───── INPUT DATA

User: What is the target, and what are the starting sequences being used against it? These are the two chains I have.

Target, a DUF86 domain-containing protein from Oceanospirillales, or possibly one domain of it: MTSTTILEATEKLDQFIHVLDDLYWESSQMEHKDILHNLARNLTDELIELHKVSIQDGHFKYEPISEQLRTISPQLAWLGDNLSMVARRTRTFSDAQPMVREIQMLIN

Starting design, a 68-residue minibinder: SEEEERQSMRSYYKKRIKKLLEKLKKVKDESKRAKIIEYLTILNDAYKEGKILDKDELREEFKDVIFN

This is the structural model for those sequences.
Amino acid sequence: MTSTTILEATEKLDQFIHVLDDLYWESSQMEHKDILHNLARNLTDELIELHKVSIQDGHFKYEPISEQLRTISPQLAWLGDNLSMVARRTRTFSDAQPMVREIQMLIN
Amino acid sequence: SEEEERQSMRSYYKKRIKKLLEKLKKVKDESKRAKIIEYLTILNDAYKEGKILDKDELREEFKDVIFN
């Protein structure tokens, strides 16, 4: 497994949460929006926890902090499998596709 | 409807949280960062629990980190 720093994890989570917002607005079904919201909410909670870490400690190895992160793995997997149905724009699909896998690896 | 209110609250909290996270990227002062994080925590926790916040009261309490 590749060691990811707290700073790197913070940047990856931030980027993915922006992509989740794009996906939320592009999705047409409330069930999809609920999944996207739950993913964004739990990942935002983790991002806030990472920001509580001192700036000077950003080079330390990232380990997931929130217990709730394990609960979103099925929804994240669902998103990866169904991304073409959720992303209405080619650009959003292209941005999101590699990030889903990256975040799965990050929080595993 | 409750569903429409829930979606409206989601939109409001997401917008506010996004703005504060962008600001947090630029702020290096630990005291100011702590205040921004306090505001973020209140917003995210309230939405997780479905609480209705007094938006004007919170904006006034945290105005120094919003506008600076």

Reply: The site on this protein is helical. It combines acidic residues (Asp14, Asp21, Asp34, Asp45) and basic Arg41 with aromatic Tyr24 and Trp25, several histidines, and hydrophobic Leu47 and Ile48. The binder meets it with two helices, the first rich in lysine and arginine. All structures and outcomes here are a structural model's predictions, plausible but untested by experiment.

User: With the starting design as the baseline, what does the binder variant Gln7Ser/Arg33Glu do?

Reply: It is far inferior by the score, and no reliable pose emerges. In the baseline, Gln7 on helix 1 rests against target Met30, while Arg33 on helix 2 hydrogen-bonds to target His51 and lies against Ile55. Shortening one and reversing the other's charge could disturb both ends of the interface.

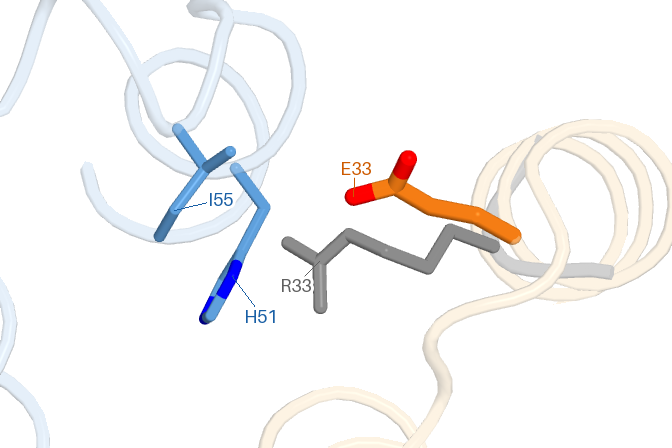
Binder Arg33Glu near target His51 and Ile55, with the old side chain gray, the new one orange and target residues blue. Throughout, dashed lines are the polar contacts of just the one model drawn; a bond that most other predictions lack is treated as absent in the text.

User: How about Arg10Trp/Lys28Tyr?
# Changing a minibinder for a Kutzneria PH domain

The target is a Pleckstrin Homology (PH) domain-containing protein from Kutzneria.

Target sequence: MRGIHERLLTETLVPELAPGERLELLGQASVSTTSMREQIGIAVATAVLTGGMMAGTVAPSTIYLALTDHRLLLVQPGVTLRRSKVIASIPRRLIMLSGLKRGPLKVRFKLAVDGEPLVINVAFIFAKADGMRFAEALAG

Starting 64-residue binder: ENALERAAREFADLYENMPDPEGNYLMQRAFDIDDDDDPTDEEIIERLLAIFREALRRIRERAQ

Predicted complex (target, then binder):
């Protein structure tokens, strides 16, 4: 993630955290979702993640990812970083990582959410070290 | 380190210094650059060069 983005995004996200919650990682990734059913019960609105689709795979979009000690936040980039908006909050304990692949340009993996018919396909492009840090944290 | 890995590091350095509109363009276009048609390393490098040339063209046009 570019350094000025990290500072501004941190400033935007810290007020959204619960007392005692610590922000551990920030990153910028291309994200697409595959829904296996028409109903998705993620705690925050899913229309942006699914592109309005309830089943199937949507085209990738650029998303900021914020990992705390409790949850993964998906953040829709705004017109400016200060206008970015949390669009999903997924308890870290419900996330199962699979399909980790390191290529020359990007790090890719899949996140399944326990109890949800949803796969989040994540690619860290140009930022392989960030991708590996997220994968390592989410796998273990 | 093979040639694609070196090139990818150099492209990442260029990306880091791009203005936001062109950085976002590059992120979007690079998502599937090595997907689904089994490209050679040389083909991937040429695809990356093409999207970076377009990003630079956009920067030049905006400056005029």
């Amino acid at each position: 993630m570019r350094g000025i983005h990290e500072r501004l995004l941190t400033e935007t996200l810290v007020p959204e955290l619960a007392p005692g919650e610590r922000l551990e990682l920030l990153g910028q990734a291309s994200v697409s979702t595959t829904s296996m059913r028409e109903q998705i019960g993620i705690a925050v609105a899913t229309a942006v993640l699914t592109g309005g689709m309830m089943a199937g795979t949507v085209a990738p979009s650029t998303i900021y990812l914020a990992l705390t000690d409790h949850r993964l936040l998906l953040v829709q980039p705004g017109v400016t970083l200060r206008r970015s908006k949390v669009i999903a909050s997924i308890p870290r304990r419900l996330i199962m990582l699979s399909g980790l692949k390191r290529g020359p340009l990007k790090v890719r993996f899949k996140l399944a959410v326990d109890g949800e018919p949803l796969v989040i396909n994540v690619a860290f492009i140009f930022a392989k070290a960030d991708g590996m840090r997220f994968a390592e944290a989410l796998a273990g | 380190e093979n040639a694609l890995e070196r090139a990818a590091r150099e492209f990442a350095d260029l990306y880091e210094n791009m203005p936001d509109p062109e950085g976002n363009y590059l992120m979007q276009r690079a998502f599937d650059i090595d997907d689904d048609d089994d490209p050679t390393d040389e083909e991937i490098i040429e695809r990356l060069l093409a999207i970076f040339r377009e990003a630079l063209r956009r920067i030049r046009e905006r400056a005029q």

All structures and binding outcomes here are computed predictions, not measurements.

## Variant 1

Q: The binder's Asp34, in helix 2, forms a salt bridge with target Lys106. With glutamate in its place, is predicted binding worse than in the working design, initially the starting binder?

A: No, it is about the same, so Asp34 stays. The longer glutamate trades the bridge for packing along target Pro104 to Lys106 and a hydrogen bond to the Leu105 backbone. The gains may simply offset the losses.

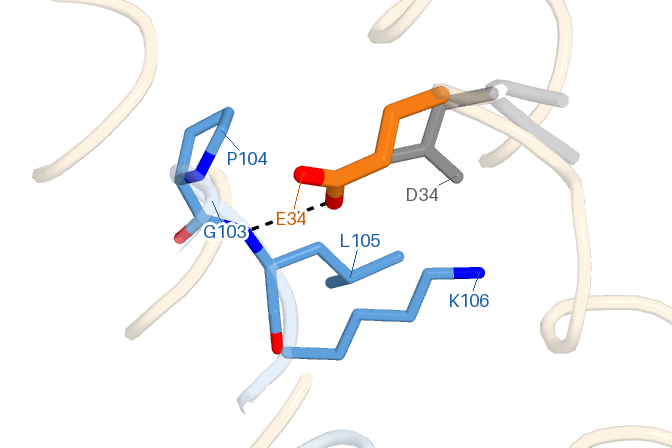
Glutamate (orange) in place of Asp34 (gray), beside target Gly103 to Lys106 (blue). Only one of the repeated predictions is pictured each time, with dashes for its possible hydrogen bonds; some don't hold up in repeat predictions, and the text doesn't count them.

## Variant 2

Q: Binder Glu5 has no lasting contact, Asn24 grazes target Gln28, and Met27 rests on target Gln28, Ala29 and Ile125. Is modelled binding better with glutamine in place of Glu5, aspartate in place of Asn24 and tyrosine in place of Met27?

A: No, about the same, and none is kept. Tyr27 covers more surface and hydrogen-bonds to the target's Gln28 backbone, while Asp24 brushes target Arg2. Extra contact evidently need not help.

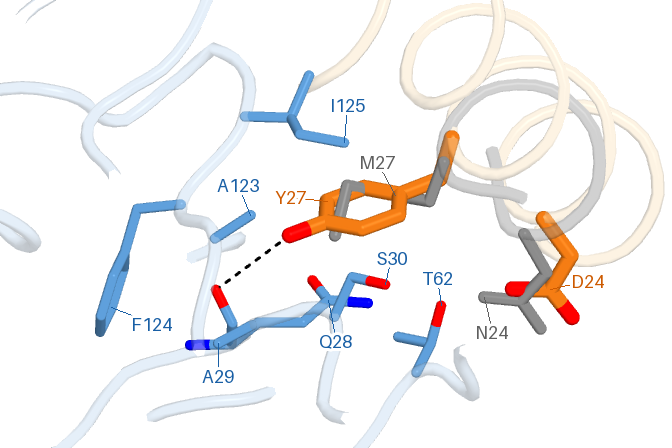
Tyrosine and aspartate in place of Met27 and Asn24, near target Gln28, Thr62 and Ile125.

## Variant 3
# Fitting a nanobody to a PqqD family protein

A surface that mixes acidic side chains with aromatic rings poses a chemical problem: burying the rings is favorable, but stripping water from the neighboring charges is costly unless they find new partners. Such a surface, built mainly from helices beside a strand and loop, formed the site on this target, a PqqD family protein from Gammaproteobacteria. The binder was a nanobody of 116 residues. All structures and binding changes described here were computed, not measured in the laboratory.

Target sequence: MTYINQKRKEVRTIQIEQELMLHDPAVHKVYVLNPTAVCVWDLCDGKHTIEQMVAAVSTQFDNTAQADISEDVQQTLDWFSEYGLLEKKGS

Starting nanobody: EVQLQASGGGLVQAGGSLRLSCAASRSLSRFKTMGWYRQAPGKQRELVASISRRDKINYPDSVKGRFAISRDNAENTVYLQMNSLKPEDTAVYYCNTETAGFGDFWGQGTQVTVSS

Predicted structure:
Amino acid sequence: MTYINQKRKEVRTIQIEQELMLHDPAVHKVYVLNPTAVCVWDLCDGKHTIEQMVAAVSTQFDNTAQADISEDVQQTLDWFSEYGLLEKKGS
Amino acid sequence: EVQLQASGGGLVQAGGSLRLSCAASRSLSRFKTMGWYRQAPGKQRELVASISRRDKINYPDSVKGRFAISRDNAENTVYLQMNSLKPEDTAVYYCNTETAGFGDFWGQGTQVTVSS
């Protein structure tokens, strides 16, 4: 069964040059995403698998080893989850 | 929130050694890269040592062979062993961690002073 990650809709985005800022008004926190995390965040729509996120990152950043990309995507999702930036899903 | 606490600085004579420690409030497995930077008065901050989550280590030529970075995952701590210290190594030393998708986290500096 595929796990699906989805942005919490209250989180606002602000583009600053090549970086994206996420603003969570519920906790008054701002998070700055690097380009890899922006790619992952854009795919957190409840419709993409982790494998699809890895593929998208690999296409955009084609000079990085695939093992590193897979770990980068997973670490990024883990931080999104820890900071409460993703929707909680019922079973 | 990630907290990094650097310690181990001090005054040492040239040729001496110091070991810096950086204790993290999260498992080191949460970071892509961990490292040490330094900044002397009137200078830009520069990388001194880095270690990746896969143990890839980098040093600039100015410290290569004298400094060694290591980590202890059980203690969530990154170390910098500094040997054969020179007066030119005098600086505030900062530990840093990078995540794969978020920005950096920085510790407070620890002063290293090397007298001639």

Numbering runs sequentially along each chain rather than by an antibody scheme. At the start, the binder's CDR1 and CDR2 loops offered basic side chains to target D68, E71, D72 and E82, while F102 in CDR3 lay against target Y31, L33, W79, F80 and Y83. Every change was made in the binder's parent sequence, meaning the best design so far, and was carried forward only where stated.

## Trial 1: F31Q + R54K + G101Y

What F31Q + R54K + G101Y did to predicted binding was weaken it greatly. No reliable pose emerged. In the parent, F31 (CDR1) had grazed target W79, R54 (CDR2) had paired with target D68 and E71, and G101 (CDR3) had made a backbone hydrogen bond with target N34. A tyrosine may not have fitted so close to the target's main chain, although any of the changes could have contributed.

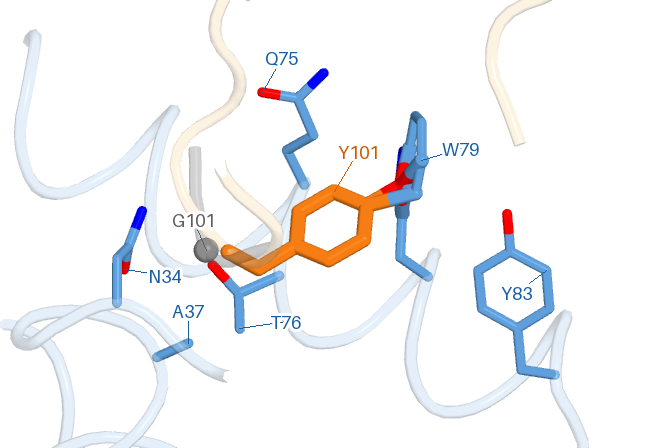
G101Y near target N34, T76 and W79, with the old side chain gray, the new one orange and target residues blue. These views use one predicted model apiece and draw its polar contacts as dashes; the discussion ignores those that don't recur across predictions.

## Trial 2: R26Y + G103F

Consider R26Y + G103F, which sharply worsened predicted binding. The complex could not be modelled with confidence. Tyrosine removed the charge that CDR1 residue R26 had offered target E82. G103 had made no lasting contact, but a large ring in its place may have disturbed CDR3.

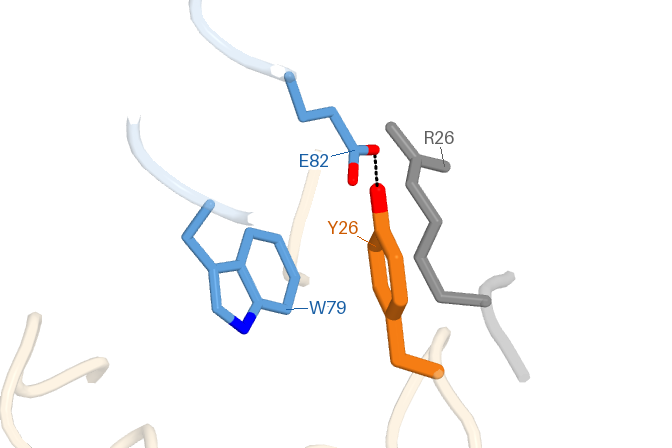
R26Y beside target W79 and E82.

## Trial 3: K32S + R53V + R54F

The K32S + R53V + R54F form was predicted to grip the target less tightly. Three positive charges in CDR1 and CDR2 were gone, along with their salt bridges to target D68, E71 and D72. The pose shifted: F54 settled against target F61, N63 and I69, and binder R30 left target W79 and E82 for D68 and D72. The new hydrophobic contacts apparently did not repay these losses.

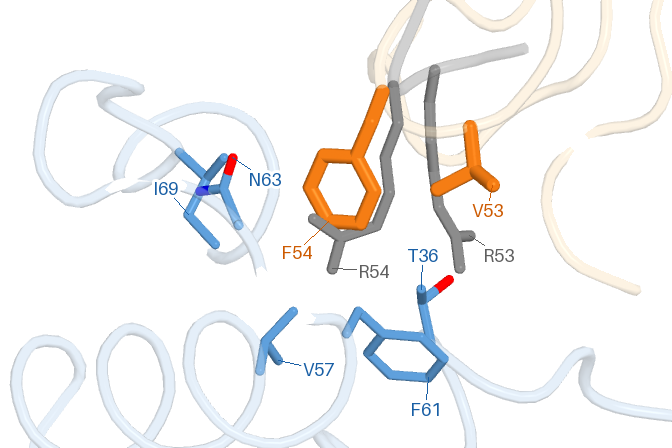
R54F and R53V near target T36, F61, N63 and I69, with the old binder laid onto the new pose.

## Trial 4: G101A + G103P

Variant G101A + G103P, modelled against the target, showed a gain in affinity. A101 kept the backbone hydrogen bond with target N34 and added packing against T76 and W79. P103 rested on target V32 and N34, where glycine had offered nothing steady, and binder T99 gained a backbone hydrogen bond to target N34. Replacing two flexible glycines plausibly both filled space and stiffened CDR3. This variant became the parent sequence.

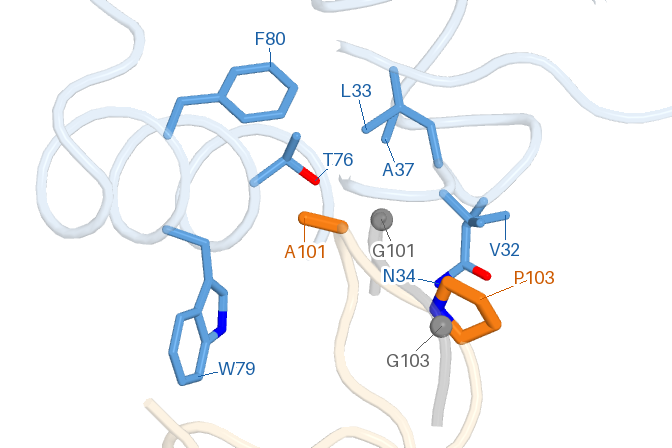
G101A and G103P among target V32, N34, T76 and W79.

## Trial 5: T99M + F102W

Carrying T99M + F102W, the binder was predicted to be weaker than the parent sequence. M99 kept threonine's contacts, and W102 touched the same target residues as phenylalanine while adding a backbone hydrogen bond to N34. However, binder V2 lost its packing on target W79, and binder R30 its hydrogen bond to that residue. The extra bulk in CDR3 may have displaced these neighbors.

──────────

→ REQUIRED ACTION: The copy should hold exactly the lines above from the one with "User: With the" through the one with "# Changing a", both ends counted, and no pictures at all.

→ RESULT OF THE EXERCISE:
User: With the starting design as the baseline, what does the binder variant Gln7Ser/Arg33Glu do?

Reply: It is far inferior by the score, and no reliable pose emerges. In the baseline, Gln7 on helix 1 rests against target Met30, while Arg33 on helix 2 hydrogen-bonds to target His51 and lies against Ile55. Shortening one and reversing the other's charge could disturb both ends of the interface.

Binder Arg33Glu near target His51 and Ile55, with the old side chain gray, the new one orange and target residues blue. Throughout, dashed lines are the polar contacts of just the one model drawn; a bond that most other predictions lack is treated as absent in the text.

User: How about Arg10Trp/Lys28Tyr?
# Changing a minibinder for a Kutzneria PH domain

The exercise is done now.